中村弦『天使の歩廊』

ファンタジーノベル大賞受賞作。
1881年生まれの異能の建築家の人生と、彼が手がけた建築をめぐる物語とが絡み合うように語られていく連作短編集。最後の「忘れ川」で、施主(の妻)と建築家の人生が絡み合う形になっている構成はなかなかのもの。癒やしなどのテーマがかなりはっきりしており、ファンタジーそのものはわかりやすくて、それほど読者を選ばない。
ただし、作品としては、案外読者を選ぶのではないか。それは、建築そのもののありようがファンタジーの基礎となっているからで、建築的なもののイメージをきちんと喚起できる人でないと、充分に楽しめないのではないかと思われるからだ。

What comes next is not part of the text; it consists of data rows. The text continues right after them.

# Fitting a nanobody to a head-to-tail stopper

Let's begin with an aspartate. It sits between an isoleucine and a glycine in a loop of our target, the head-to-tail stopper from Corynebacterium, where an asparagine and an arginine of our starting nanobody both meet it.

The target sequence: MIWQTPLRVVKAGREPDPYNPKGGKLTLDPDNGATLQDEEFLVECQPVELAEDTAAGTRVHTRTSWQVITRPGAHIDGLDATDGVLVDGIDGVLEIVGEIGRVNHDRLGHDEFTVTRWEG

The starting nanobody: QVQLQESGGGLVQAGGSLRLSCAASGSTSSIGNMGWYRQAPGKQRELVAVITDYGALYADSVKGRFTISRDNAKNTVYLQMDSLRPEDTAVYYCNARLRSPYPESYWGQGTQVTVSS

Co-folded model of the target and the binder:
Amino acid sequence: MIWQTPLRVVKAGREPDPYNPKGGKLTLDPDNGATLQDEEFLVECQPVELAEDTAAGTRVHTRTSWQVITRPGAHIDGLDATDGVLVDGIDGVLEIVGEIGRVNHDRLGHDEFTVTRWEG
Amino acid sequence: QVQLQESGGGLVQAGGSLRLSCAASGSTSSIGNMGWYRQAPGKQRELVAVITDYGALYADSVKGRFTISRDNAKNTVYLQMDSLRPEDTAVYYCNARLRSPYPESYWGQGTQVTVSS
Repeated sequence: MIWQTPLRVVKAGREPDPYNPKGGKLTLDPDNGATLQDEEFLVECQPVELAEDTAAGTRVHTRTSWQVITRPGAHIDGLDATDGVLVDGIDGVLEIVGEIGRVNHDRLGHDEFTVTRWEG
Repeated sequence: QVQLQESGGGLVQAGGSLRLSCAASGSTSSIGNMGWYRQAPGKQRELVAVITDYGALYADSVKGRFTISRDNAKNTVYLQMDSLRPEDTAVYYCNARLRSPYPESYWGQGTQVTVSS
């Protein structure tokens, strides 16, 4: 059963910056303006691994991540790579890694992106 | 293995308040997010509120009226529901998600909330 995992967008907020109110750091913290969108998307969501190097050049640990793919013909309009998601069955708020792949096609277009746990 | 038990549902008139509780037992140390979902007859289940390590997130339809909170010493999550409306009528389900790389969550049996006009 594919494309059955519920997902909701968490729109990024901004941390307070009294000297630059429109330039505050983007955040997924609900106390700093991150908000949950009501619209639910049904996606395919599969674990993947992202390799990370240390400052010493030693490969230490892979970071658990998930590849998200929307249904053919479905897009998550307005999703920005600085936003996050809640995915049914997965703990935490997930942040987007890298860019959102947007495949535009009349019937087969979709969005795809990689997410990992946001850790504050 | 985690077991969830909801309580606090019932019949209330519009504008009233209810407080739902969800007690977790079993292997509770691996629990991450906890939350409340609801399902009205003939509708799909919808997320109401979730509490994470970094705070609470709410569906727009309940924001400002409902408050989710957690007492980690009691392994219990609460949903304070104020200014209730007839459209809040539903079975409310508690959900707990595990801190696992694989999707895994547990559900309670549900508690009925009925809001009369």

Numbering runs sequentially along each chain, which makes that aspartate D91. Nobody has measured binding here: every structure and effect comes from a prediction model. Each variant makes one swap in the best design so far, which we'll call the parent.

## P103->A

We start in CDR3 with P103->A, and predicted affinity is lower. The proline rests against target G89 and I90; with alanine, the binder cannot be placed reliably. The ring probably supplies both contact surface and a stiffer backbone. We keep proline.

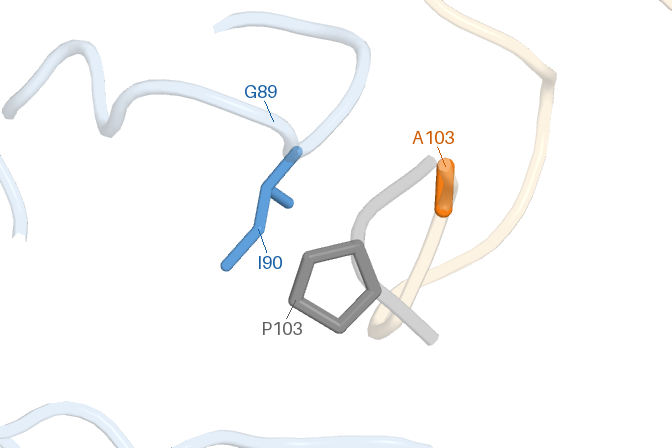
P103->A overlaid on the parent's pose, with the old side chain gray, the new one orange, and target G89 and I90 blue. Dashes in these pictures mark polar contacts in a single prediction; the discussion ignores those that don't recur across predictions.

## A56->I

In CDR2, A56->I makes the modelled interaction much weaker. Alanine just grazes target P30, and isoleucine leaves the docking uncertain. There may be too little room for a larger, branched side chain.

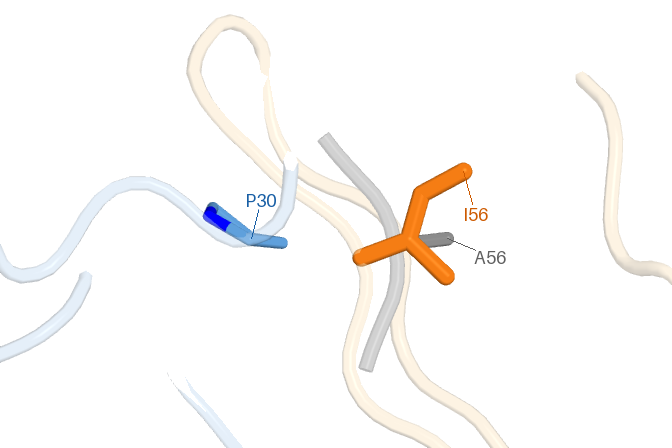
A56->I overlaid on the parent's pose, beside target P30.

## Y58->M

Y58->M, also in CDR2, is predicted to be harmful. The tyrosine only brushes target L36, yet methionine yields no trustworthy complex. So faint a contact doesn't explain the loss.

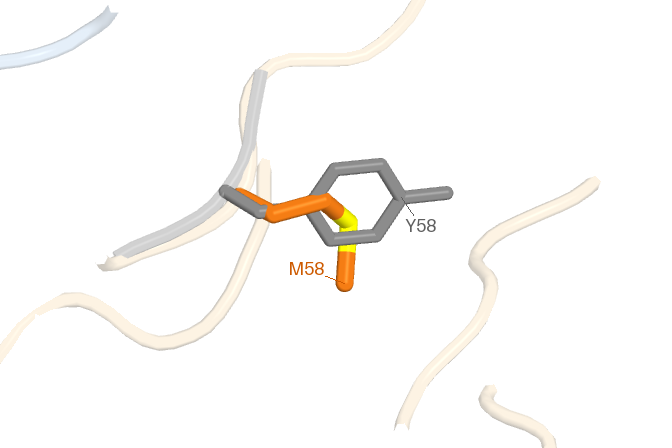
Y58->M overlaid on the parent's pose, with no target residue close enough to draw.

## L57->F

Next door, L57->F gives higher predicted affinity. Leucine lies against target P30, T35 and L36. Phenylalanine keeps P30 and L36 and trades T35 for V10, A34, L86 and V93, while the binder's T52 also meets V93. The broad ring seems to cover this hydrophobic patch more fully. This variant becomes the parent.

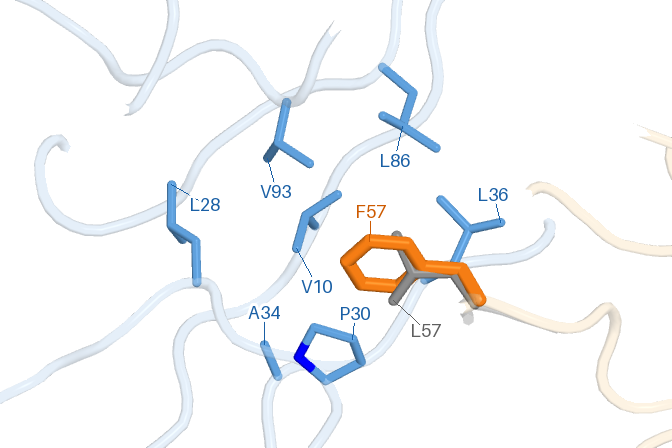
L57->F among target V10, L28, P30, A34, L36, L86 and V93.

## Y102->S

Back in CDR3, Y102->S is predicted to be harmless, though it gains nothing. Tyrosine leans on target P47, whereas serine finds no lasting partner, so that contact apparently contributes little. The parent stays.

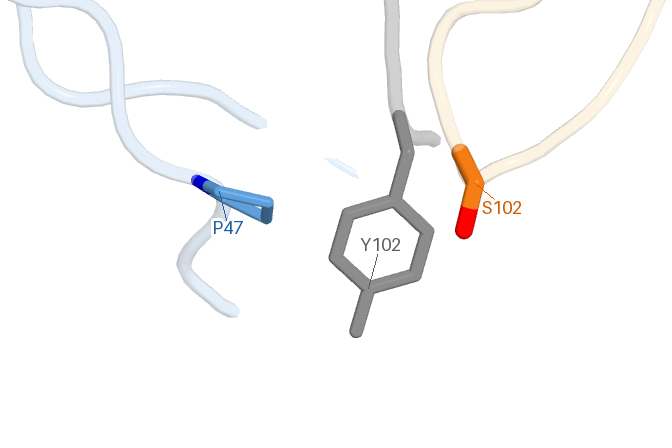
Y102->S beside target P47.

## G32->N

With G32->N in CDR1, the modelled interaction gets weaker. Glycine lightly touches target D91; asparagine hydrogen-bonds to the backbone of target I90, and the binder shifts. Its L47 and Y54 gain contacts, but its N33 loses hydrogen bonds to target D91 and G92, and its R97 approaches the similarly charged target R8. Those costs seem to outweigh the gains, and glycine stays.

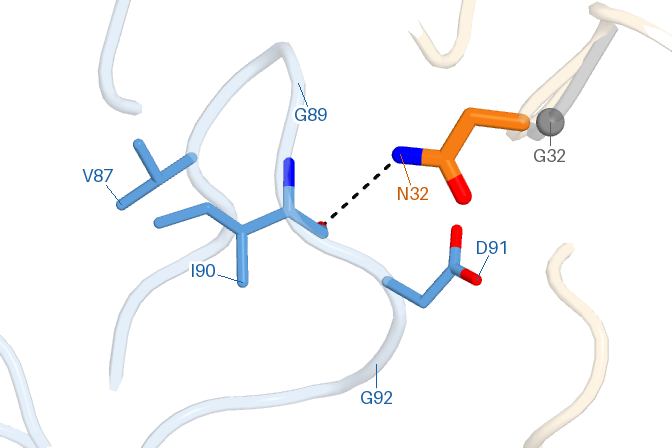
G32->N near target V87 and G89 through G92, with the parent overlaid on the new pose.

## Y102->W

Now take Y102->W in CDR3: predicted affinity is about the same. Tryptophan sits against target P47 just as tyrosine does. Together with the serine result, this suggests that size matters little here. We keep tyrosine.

たとえば「鹿鳴館の夢」というタイトルで、鹿鳴館の透視図が出てくるのだが、その絵をそれなりに具体的に想起できるかどうかで、作品から受ける印象はだいぶ異なるのではないか。まあそんなことは関係なく、ただ話の展開だけを追うという人も多いのかもしれないし、そうすればどれもそれなりによくできた話という感じはする。
だが、真の読みどころはそこにはないのではないか。そしてその真の読みどころ、例えばラビリンスの館で、非在の空間が出現するあたりの手続きが小説としてのキモだと思うわけだが、こうした部分については、イメージを浮かべられる人とそうでない人とでは、だいぶ受け取り方が違うと思うのだ。イメージ優先人間の私は、ややこの部分が弱くて不満なのである。かといって、イメージをまったく浮かべられない人には、なんだかピンと来ないのではないかという気がする。
全体としては悪くない作品だと思う。